Why can we replace $|f(x_1, \cdots, x_{j\geq 1})|$ with $r+s$ subject to the constraints $f(x_1, \cdots, x_{j \geq 1}) = r-s$ and $r,s \geq 0$ in LP? $f(x_1, \cdots, x_j)$ is either present in the objective function or in the constraints or both.
I have seen ample number of problems where this technique is being followed and I have not come across a proof in support of this. How do I prove that this this works in general (for both maximization and minimization problems)?
Crucially it only works for convex use of the operator, e.g., minimization with it entering with positive constant, or in a constraint entering with a positive constant (to the left of $\leq$). The general case is nonconvex and is not LP-representable (although MIlP-representable).

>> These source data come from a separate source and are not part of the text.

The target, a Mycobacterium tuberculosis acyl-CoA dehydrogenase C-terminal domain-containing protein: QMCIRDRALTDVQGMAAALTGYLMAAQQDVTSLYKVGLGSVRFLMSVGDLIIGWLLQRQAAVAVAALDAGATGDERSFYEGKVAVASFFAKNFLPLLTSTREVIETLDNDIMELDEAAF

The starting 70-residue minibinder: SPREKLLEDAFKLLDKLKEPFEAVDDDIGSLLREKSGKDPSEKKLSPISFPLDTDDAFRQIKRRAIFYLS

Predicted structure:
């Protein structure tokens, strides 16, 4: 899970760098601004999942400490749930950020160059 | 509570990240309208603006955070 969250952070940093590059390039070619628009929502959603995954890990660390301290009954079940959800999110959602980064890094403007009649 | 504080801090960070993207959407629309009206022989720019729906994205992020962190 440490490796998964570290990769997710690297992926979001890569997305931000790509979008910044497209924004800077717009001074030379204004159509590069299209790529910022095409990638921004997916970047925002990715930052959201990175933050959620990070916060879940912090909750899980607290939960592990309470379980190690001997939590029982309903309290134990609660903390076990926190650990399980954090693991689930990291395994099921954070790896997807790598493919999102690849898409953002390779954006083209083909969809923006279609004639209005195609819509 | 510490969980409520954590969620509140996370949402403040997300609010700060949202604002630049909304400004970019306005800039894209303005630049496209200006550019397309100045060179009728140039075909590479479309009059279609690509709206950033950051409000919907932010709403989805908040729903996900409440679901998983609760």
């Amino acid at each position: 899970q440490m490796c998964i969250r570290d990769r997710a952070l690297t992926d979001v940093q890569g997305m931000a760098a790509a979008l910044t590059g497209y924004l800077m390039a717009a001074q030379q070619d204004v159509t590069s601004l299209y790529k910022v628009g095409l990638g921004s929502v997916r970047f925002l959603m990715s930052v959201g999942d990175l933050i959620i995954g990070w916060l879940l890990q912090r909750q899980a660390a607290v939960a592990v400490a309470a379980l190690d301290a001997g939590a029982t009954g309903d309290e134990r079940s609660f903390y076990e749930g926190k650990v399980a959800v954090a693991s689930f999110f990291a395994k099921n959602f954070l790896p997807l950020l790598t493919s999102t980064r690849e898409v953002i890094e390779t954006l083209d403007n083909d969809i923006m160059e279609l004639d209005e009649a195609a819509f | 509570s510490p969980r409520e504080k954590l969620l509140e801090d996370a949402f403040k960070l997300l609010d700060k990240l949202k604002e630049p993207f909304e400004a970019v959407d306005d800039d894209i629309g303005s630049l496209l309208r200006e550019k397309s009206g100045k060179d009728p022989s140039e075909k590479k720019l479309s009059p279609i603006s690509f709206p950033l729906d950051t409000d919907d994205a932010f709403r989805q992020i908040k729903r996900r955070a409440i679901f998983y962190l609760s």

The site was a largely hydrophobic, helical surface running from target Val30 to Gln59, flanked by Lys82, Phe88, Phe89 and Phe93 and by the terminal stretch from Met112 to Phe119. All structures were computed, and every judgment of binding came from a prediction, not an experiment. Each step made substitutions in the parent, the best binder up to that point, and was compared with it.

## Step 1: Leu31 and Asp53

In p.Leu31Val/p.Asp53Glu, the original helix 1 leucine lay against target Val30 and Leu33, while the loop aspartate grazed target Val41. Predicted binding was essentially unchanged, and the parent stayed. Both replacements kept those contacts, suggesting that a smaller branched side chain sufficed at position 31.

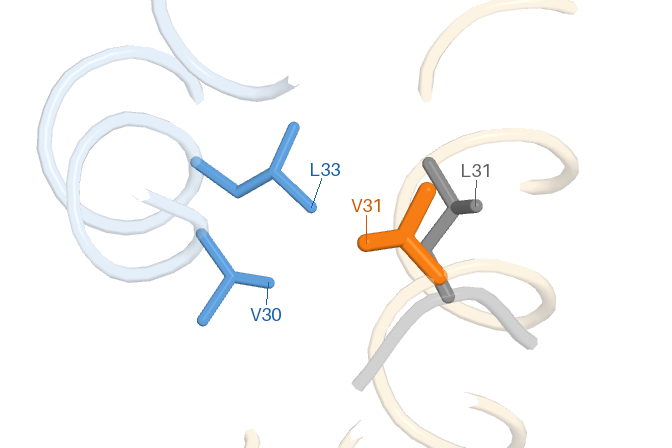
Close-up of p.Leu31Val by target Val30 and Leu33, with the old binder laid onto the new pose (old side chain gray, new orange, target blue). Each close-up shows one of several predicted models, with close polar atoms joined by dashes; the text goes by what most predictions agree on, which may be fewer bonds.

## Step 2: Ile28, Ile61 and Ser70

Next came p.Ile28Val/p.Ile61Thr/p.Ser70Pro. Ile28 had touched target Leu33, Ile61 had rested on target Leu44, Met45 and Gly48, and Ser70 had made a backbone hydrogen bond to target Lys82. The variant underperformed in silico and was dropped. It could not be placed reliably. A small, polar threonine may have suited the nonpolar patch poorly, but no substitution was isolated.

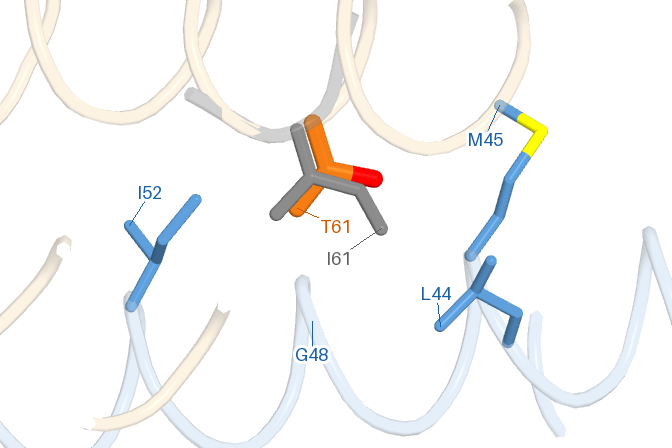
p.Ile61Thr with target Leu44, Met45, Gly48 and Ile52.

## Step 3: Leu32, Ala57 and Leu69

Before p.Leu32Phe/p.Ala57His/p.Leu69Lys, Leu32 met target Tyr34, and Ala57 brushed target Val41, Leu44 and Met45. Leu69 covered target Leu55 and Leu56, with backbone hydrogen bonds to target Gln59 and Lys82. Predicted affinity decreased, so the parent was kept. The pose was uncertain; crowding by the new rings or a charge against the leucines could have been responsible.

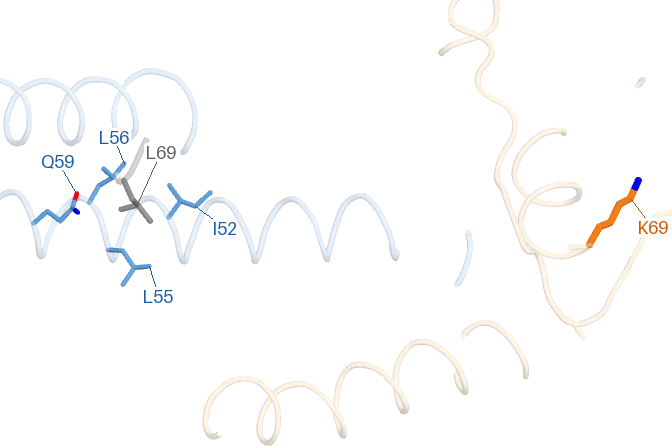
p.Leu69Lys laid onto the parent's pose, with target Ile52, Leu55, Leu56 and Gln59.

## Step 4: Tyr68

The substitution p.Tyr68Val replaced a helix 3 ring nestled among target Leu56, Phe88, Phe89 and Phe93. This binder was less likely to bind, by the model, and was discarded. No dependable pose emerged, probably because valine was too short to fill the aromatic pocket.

Let $x = a - b$ and replace $|x| = a-b$ where the intention is that optimality implies $a = \max(x,0)$ and $b = \max(-x,0)$.
Now assume you instead obtain a solution with $a = \max(x,0) + \epsilon $ and $b = \max(-x,0) + \epsilon $ and study what happens if you assume this is an optimal solution (hint: if $|x|$ enters the minimization with a positive sign, how does $\epsilon$ enter the objective, and what does a non-zero $\epsilon$ tell you about optimality...)
If the term only is used in the constraints, and the constraint is inactive at optimality, correctness is not important. If the constraint is tight at optimality, using the same principle as for the objective, $\epsilon$ will be driven to 0.